Setelah selesai mendirikan tenda untuk bivac, digelarlah matras untuk bermalam di bawah naungan cahaya yang setitik dapat menerangi dalam kegelapanku. Dibukanya Al Qur-an sebagai pemula tilawah mentafakuri hidup dan bermunajat di malam hari. Bapak, teringat wajahmu betapa kelunya lidah ini menyebutmu di tengah malam hari. Dari semua rentetan petuah yang diterima, bapak rasanya aku gak sanggup jika hidup sendirian tanpamu. Hanya itu kosakata yang diingat. Sense of Death membawaku ke masa lalu, saat ditinggal almarhumah ibu, bapak mengajakku untuk turun ke dalam liang lahat menyaksikan terakhir kalinya wajah ibu. Sempit, basah, dan keheningan menyelimutiku di malam hari.

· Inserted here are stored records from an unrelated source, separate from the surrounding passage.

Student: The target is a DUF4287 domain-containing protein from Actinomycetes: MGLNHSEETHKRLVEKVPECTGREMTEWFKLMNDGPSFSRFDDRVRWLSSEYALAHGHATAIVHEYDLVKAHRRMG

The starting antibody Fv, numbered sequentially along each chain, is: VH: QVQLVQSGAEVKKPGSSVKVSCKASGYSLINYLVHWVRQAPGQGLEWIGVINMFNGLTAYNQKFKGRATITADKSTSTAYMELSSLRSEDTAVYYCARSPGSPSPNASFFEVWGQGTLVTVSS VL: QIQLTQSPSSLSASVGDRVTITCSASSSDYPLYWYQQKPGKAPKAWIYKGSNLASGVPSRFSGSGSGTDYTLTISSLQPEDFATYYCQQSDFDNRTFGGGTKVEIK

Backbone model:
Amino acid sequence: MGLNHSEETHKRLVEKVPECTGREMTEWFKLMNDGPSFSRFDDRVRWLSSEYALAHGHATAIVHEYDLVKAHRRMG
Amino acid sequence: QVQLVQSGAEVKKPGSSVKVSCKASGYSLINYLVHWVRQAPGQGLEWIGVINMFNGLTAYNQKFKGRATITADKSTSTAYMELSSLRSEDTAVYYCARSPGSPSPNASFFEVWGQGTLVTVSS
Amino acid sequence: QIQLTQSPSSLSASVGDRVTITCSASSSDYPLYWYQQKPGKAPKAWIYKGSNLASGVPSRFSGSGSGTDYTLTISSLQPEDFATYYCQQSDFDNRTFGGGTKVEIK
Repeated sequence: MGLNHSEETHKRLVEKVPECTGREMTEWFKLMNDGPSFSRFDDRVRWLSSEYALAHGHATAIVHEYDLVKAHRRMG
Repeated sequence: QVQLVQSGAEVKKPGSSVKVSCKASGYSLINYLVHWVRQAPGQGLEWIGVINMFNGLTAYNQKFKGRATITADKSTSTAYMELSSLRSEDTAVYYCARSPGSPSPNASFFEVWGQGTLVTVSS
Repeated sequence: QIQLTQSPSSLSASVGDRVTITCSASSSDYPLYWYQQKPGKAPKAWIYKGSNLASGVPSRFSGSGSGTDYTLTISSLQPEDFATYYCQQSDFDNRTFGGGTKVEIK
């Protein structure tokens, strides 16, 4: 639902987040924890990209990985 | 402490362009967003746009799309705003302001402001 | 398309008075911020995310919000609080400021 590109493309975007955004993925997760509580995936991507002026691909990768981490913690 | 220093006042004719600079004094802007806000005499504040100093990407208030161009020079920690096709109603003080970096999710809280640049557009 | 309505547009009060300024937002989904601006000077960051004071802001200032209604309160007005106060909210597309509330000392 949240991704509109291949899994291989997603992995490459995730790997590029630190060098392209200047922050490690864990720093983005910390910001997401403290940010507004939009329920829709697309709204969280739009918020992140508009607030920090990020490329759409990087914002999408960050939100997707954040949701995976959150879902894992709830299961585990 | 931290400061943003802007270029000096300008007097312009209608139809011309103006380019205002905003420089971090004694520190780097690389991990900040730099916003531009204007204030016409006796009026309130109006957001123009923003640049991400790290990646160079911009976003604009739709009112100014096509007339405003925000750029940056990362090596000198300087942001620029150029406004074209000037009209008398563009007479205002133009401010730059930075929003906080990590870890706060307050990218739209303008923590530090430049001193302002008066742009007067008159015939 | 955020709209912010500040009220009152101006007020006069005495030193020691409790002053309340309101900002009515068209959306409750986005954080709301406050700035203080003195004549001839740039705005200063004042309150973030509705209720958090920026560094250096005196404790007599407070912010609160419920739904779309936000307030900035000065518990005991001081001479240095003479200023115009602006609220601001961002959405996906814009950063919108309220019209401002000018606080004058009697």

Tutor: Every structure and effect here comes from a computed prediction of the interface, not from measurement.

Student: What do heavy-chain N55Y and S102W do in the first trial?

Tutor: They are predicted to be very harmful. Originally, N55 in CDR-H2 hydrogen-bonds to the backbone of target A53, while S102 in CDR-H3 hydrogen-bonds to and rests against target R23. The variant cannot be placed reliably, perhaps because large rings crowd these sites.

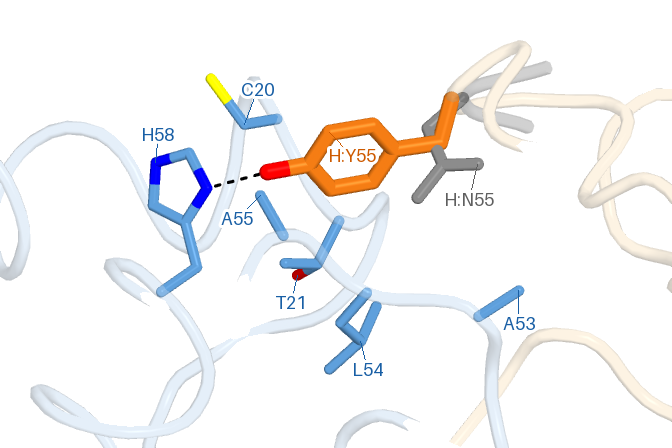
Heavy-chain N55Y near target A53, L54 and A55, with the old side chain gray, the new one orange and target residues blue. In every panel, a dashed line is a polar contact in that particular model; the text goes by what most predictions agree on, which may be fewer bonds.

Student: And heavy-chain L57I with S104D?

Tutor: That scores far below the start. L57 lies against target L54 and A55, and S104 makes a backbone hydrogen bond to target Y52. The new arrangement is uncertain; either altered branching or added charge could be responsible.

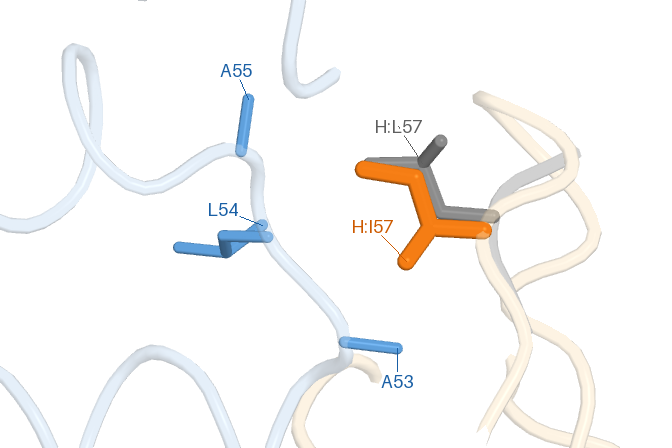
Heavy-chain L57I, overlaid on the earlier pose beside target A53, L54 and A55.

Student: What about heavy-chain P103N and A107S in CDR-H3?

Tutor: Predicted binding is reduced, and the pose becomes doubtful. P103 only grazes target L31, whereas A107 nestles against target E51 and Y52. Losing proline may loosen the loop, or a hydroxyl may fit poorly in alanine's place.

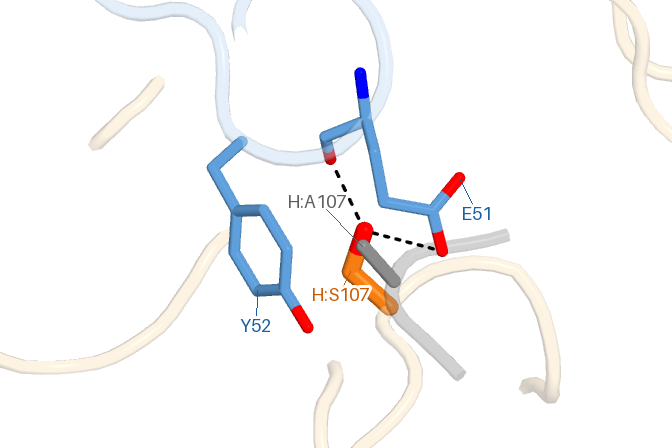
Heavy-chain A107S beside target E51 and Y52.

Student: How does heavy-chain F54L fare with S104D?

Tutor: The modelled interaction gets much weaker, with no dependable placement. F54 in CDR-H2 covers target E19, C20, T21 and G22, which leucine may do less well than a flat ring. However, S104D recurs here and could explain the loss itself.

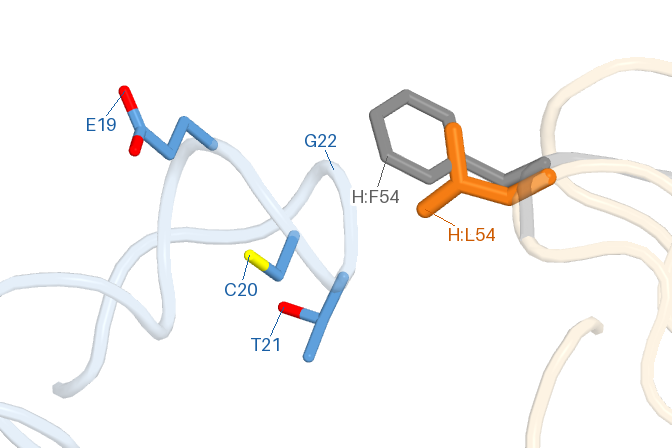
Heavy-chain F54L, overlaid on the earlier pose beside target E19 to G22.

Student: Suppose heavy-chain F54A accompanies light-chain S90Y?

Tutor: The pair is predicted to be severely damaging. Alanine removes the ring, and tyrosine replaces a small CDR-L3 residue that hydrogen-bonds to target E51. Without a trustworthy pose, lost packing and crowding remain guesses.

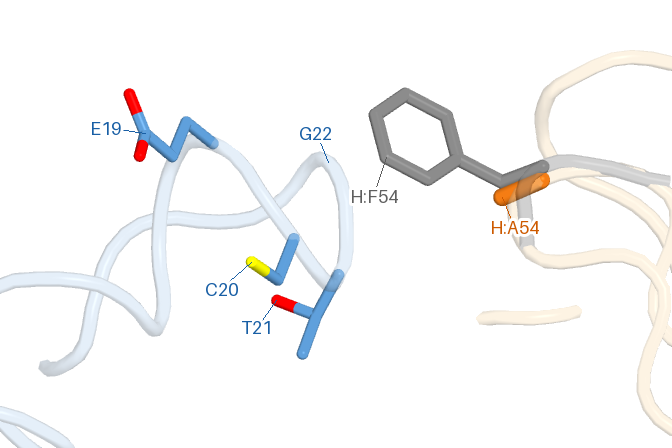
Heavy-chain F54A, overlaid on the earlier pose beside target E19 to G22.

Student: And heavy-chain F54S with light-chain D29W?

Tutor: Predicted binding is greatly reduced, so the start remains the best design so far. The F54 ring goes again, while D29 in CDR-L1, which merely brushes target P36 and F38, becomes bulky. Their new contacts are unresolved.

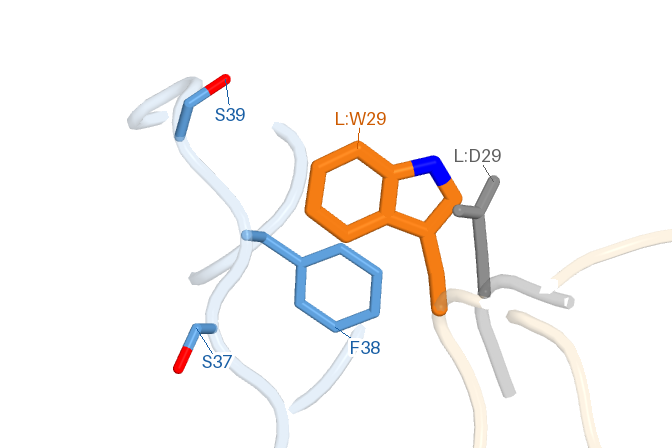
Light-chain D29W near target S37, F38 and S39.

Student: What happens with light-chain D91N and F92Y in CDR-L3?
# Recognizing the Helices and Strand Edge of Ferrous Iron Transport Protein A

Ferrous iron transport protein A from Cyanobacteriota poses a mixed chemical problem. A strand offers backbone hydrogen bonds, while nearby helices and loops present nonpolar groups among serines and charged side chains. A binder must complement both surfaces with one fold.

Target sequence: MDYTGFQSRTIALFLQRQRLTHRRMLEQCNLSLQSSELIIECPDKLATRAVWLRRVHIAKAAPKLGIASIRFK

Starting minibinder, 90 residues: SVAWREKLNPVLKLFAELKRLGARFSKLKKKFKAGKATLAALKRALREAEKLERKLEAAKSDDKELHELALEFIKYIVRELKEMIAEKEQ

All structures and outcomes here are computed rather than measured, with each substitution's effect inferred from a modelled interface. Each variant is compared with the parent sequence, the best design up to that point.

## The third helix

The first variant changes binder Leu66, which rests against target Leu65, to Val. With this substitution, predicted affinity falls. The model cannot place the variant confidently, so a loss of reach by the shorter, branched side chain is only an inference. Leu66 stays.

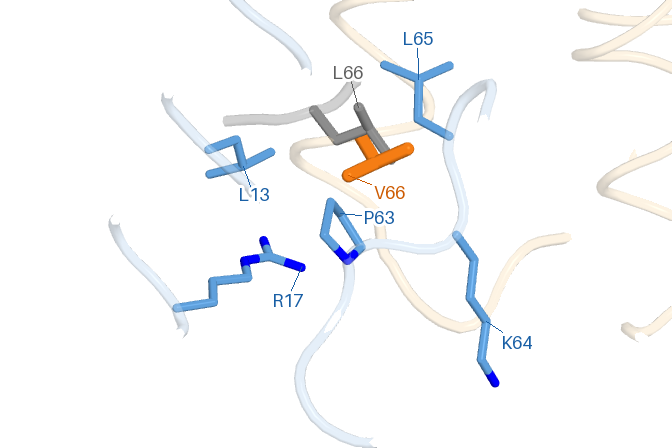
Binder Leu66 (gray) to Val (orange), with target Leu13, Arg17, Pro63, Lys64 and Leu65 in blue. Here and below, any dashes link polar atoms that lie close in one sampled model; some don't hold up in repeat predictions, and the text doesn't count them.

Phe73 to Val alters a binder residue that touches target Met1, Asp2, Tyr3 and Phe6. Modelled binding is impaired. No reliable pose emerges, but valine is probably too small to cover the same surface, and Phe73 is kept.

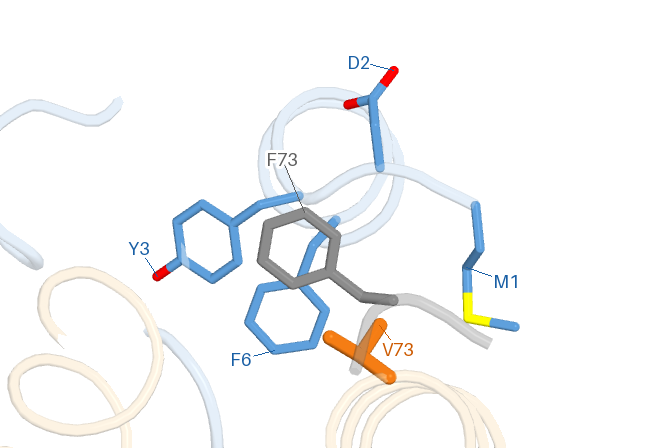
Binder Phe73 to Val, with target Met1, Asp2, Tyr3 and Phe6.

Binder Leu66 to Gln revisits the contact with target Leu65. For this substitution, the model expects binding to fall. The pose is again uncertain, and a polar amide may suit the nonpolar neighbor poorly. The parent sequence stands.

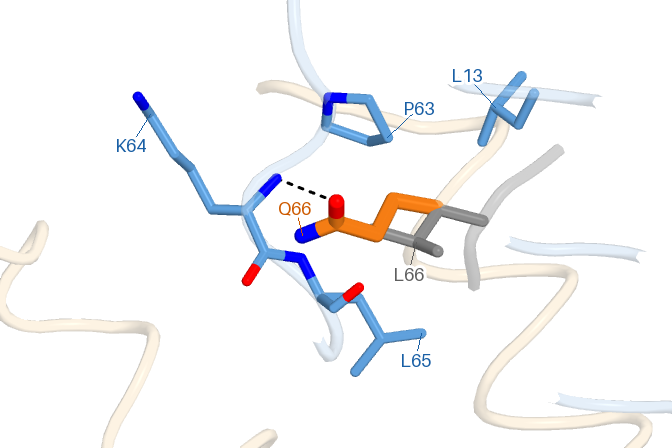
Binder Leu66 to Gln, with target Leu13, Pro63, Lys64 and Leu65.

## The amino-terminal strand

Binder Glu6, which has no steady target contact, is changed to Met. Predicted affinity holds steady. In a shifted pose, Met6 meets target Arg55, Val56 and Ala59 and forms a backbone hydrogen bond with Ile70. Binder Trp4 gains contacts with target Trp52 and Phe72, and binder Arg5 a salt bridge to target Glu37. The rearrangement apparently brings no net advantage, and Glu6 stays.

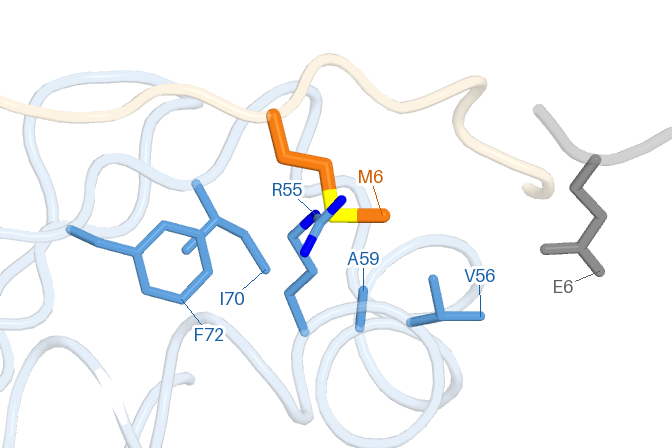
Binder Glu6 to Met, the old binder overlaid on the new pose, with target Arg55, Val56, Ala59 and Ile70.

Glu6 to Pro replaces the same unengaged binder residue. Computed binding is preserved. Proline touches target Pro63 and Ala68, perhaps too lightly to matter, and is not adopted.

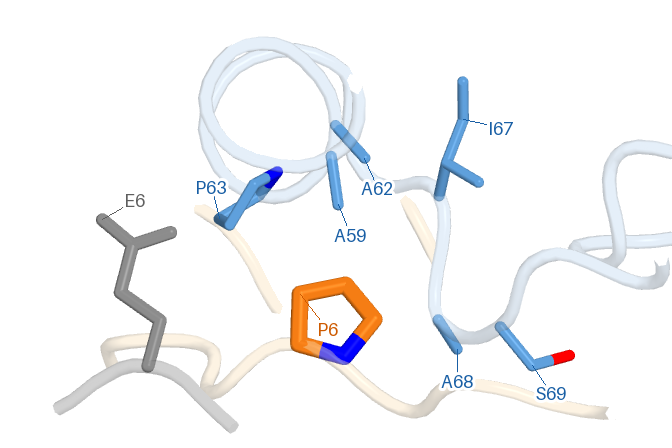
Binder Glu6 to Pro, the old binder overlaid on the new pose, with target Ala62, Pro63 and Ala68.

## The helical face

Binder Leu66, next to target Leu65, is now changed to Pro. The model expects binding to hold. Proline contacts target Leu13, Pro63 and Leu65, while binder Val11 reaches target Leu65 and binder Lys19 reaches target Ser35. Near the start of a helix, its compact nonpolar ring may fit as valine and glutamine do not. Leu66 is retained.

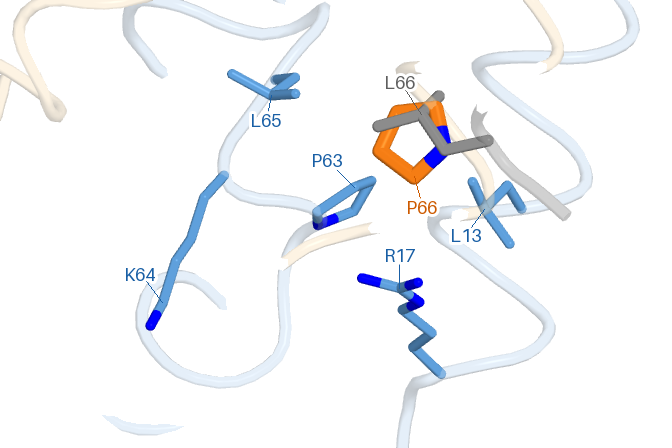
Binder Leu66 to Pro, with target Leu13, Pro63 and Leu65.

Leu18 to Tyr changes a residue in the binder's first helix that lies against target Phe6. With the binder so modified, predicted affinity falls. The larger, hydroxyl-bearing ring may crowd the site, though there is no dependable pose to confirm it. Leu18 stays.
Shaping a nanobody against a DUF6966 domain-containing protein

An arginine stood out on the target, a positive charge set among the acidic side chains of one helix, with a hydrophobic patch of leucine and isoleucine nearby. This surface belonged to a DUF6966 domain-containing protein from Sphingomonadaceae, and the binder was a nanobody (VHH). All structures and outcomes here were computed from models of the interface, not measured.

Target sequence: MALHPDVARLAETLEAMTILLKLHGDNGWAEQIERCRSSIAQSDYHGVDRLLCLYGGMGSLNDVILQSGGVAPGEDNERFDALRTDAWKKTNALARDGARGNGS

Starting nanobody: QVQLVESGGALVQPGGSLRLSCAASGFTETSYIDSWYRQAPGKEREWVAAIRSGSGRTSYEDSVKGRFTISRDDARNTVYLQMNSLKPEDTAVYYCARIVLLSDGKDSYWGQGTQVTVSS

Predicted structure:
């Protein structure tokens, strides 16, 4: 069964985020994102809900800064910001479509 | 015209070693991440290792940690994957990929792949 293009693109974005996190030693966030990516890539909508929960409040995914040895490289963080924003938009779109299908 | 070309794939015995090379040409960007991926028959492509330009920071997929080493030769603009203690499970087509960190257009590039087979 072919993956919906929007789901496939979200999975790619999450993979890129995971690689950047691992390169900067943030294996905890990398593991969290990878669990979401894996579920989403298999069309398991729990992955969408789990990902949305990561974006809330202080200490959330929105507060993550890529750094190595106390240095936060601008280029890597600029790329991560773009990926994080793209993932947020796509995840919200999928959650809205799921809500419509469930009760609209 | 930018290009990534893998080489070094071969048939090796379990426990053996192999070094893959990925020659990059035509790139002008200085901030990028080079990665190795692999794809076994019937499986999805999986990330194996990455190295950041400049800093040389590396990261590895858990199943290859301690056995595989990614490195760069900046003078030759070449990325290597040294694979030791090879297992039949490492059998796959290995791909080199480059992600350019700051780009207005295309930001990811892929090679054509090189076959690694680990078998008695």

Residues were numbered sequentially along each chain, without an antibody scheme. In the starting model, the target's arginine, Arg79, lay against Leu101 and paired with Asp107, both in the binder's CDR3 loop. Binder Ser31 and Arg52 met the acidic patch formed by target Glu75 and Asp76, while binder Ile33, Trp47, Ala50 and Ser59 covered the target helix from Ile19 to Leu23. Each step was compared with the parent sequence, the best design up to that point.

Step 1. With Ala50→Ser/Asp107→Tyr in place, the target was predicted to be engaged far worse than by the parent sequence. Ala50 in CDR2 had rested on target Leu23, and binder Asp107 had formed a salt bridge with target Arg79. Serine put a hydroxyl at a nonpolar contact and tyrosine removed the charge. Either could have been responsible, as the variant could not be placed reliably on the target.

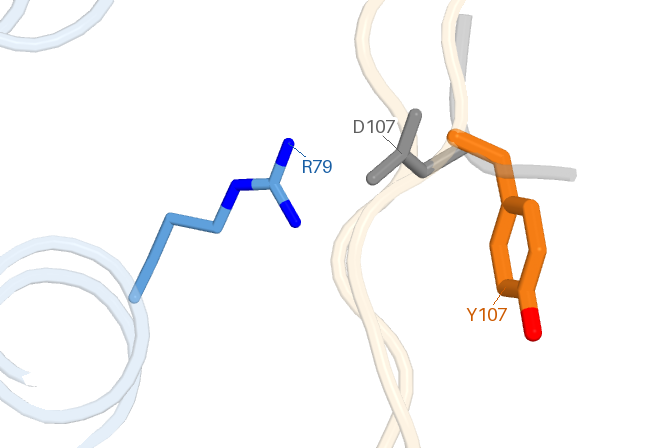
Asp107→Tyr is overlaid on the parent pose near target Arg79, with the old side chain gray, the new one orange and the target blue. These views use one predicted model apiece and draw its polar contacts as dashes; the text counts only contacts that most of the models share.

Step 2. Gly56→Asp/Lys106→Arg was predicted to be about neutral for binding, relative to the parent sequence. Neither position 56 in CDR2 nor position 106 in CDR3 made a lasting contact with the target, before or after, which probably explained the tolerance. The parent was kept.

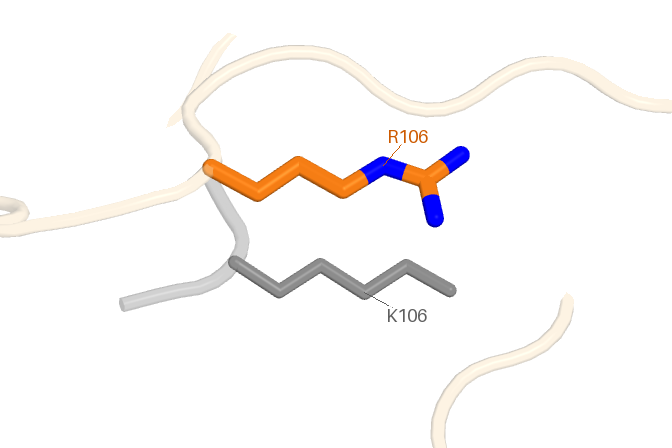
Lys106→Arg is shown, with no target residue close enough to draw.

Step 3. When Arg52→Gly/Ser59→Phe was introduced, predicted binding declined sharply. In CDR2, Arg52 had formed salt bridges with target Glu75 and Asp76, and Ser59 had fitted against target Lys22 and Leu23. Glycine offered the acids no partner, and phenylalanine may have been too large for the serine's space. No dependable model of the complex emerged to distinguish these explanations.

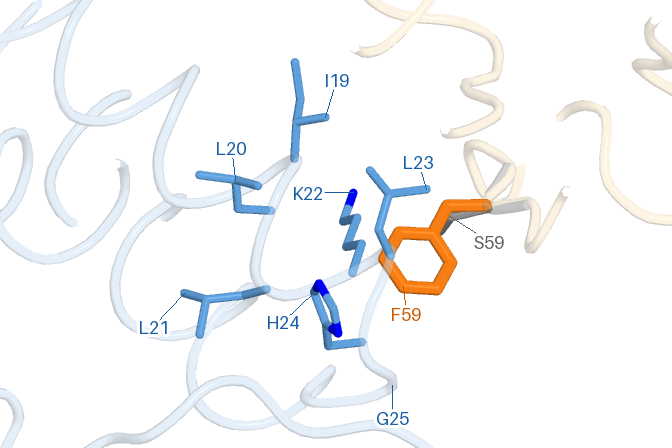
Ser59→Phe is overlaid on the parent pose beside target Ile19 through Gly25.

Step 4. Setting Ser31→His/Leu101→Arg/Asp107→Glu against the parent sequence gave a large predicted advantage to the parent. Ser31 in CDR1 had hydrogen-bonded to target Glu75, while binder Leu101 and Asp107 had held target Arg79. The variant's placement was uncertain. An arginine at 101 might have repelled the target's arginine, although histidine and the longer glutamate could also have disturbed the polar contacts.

Beberapa kalimat tertuang di lembaran
kertas, sesusai mendirikan tenda dan menggelar matras ceriteraku perjalanan
tafakur diri ini. Kejadian hidup yang dijalani, asumsi-asumsi manusia yang
seharusnya tidak kudengar, komplenan yang seharusnya tidak kulontarkan, hanya
berlandaskan keduniawiian semata. Ya Rab, diriku memang sekerdil ini. Apakah
masih pantas untuk mengangkuhkan diri?
Semua momen mengandung relevansi yang
sangat jelas, dalam kenyamanan dan keamanan sebagai seorang hamba. Cukup, cukup
Allah menjadi satu-satunya penolong. Cukup kamu akan merasa cukup jika
bersyukur dan melekatkan rasa ikhlas di dalam qalbumu. Di tengah malam yang
kelam, dan sunyi manusia hanya sendirian dalam mengurusi hidupnya. Tidak
dihebohkan dengan hal keduniawiaan, tak ada yang dapat menolongnya selain
dirinya sendiri. Saat tengah malam ku terbangun, hanya 1 kata yang diingat
“Dzikirlah” semuanya akan terasa aman.
Representasi manusia dalam menjalani
kehidupan, berapa pasang mata, kepala, dan asumsi bertaburan di sekitar kita.
Keputusan mengikuti arahan-NYA atau memilih menjadi pribadi yang pembangkang
terhadap ketentuan, semua ada di pilihan setiap manusia. Wallahualam.